The differences between the method that exploits the mean color and the one in which the histograms are compared can be appreciated in the images showed below. As it can be seen the histogram method is able to better discriminate the different classes. In these two images the size of the areas analyzed is small. Clearly there is a limit on the minimum size of the area in which the histogram operates in an efficient way. The fact is that the number of occurrences of a particular color can drastically drop as the area becomes tinier, leading the classifier to an uncertain decision, because it does not have enough information (think about the bees stripes).
Results of color mean method applied on medium dimension area
Results of histogram method applied on medium dimension area
Herein is reported a table containing all the comparisons between the two main algorithms for all the images in our dataset.

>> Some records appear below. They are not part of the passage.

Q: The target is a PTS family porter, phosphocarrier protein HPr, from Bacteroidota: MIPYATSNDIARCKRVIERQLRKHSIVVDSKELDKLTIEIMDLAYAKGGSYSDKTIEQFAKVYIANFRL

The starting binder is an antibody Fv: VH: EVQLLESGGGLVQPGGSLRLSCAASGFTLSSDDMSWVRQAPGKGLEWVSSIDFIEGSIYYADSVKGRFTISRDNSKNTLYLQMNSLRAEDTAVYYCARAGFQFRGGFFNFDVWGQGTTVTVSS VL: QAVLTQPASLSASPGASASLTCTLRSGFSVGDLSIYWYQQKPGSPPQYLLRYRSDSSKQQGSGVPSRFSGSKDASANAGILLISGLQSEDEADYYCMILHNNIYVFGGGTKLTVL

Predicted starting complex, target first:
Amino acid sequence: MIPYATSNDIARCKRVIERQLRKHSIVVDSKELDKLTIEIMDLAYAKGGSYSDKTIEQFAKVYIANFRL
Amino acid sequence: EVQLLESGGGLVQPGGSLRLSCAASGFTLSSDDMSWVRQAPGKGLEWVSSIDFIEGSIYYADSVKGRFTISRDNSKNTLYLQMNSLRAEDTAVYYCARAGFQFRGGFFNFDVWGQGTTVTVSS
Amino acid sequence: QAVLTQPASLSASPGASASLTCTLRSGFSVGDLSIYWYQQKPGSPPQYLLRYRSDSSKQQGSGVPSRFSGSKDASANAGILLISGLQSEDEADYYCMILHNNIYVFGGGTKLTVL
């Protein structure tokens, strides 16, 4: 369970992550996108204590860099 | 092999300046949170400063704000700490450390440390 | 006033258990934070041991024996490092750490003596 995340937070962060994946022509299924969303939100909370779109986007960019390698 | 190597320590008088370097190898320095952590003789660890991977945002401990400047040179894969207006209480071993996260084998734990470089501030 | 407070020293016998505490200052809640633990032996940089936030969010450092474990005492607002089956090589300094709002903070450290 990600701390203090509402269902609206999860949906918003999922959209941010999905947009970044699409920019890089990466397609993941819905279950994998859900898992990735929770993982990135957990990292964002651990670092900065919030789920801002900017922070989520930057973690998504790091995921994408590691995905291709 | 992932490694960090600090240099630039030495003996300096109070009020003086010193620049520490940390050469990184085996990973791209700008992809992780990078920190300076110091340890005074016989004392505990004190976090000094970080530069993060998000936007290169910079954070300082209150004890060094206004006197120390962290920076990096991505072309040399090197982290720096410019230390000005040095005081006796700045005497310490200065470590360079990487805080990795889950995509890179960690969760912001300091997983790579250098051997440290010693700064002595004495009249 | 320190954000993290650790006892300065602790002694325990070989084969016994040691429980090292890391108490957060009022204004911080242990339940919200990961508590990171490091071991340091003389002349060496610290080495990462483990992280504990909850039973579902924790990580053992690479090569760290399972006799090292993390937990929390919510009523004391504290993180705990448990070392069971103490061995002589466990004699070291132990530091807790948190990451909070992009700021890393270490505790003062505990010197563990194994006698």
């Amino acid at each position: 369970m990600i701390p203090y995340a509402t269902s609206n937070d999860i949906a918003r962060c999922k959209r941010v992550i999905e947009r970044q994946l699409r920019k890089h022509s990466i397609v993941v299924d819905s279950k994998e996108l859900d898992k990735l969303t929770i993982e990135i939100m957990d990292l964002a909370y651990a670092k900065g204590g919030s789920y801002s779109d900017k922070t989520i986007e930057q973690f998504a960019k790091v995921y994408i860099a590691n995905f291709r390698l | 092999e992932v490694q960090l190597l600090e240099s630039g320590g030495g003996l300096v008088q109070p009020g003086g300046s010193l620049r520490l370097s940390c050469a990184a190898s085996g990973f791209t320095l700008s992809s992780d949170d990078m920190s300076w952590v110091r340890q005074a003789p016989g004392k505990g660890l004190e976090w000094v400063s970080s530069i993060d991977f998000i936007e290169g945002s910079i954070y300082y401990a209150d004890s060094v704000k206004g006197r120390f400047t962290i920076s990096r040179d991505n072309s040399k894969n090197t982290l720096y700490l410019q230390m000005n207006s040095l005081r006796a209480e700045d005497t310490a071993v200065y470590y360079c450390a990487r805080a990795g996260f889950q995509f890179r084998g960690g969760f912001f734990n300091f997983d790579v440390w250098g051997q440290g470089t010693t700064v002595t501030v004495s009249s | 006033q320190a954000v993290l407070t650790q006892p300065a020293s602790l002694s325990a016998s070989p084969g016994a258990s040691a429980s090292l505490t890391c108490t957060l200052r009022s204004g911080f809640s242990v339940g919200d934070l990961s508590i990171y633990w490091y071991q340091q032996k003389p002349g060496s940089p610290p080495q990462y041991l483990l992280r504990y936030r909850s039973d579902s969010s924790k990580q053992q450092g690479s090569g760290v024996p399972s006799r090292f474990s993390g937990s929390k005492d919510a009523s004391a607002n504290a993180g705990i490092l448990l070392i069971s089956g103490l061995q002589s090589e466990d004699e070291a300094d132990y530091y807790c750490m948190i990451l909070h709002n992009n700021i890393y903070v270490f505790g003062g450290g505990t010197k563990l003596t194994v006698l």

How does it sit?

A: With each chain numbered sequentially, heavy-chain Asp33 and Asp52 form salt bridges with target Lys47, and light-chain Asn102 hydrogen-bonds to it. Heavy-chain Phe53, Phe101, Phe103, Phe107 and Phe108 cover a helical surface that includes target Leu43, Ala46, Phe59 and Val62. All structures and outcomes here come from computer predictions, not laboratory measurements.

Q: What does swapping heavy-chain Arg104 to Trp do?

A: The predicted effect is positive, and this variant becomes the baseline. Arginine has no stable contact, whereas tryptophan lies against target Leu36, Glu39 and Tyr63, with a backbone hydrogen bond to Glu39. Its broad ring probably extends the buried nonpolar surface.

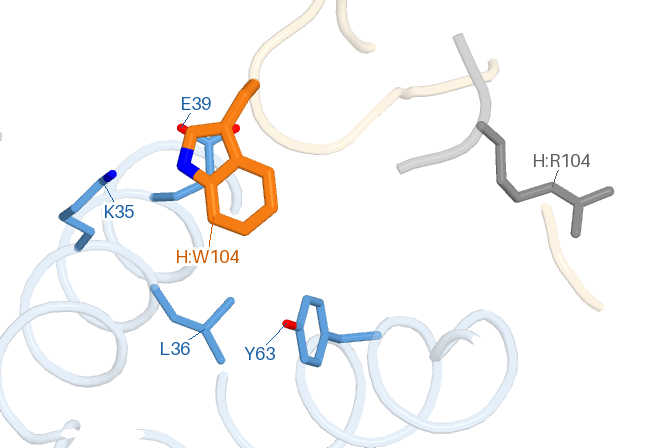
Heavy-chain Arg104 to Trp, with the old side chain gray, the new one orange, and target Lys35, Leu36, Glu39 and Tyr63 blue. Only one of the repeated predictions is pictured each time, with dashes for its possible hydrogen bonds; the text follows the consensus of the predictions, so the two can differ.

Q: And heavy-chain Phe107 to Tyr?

| Image | Color mean | Histogram comparison | ||||||
|---|---|---|---|---|---|---|---|---|
| File | Bees | Open cells | Close cells | Accuracy | Bees | Open cells | Close cells | Accuracy |
| 01 | 4 | 0 | 8 | 67% | 0 | 1 | 11 | 92% |
| 02 | 7 | 1 | 4 | 67% | 3 | 1 | 8 | 100% |
| 03 | 5 | 0 | 7 | 25% | 9 | 3 | 0 | 83% |
| 04 | 5 | 3 | 4 | 58% | 5 | 2 | 5 | 75% |
| 05 | 11 | 0 | 1 | 33% | 8 | 4 | 0 | 67% |
| 06 | 9 | 1 | 2 | 42% | 9 | 0 | 3 | 67% |
| 07 | 11 | 1 | 0 | 83% | 12 | 0 | 0 | 92% |
| 08 | 10 | 1 | 1 | 92% | 11 | 1 | 0 | 100% |
| 09 | 0 | 11 | 1 | 25% | 3 | 2 | 7 | 92% |
| 10 | 9 | 0 | 3 | 58% | 4 | 0 | 8 | 100% |
| 11 | 1 | 0 | 11 | 58% | 6 | 0 | 6 | 100% |
| 12 | 12 | 0 | 0 | 92% | 11 | 0 | 1 | 100% |
| 13 | 0 | 0 | 12 | 92% | 1 | 0 | 11 | 100% |
| 14 | 12 | 0 | 0 | 92% | 10 | 2 | 0 | 92% |
| 15 | 6 | 6 | 0 | 92% | 8 | 4 | 0 | 92% |
| 16 | 11 | 0 | 1 | 100% | 11 | 0 | 1 | 100% |
| 17 | 12 | 0 | 0 | 92% | 11 | 1 | 0 | 100% |
| 18 | 9 | 2 | 1 | 92% | 8 | 4 | 0 | 92% |
| 19 | 9 | 0 | 3 | 67% | 6 | 1 | 5 | 92% |
| 20 | 12 | 0 | 0 | 100% | 12 | 0 | 0 | 100% |
| 21 | 12 | 0 | 0 | 83% | 12 | 0 | 0 | 83% |
| 22 | 11 | 0 | 1 | 83% | 10 | 0 | 2 | 92% |
| Accuracy mean | 72% | Accuracy mean | 91% | |||||
It can be easily seen that the histogram comparison algorithm is far better than the color means algorithm.